Besides, people who run Chinese government are not the same people 50 years ago. So why these same western bloggers talk about the atrocities as if it has happened today?
Posted by: pug_ster | February 19, 2013 at 10:42 AM
Besides, people who run Japanese government are not the same people 70 years ago. So why these same Chinese bloggers talk about the atrocities as if it has happened today?
Posted by: Puggies puppy | February 20, 2013 at 09:12 PM
I see there is no point in these debates as whether 16 million or 46 million died are beside the point. I accept Mr. Crane's charge that millions dies during GLF.
This is the same fruitless debate that rages around the Rape of Nanking. Anyone who makes even a reasonable attempt to revise the Chinese government's official 300,000 death toll is shouted down as a revisionist or worse.
Why is Chinese history so hard to talk about in rational terms?

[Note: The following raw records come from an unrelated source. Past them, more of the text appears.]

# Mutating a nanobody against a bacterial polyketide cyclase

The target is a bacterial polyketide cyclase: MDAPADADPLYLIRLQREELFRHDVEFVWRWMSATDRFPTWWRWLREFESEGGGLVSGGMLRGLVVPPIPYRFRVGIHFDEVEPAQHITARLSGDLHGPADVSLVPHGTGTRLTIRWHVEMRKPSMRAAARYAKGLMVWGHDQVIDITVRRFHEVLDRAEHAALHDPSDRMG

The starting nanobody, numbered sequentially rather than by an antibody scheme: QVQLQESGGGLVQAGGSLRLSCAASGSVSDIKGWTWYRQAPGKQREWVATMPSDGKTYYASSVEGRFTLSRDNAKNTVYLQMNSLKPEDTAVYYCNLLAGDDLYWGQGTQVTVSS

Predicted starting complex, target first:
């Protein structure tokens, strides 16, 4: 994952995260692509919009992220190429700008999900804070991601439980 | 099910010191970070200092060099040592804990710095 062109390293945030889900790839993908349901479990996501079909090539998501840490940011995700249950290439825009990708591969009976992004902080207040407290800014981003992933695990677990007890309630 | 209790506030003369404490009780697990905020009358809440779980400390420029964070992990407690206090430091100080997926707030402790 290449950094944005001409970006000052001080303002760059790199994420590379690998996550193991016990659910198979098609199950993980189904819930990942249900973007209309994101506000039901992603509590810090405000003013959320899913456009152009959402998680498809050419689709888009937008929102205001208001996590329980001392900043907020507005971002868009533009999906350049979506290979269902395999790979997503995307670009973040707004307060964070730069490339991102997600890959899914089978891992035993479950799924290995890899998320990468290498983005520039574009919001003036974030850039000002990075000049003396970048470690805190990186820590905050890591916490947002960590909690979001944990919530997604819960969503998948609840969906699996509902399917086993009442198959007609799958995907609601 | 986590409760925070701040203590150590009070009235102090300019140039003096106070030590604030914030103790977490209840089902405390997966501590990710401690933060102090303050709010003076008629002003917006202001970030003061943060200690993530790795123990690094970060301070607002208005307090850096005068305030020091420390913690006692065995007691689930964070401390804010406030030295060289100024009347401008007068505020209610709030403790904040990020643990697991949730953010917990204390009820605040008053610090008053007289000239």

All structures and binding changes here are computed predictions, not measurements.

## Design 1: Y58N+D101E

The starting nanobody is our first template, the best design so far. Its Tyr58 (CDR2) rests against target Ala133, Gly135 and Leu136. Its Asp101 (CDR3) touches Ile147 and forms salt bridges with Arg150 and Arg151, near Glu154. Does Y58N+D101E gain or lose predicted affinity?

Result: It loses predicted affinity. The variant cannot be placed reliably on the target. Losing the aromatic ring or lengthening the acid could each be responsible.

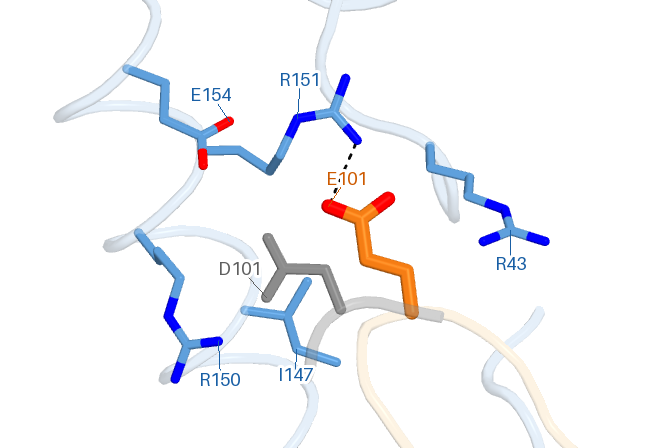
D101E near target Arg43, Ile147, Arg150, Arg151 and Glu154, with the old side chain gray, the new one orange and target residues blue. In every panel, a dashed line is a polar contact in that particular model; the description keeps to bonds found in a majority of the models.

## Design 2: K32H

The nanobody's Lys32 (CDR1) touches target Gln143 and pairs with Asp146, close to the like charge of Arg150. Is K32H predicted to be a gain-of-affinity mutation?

Posted by: Greg | February 21, 2013 at 12:30 AM
Sam, what were the actual death rates during the Great Leap Forward eh?
Come on. Let us seek truth from facts.
Provide us with the average death rates during the years of the Great Leap Forward, and you will see that they were no higher than that of a typical developing nation of the time, and in fact lower than some British African colonies.
There is absolutely no doubt that there were huge climatic problems in 1959/1960 -- I refer you to the more nuanced interpretation of Cormac O'Grada.
What demographers, even Western ones will acknowledge is this. That of all developing countries between 1950 and 1980, China had absolutely the best record in reducing mortality and increasing life expectancy, thereby saving tens of millions of lives, relative to the performance of other developing countries.
So Sam Crane.
Answer me this very simply logical question. A bit of homework for you.
China's population grew at a staggering rate under Mao, the fastest in all of its history. It almost doubled.
Yet birth rates, and fertility plunged during his time in power.
Google all the research out there, both Western and Chinese, and you cannot escape these two bare facts.
How wise guy. Tell me. How to explain?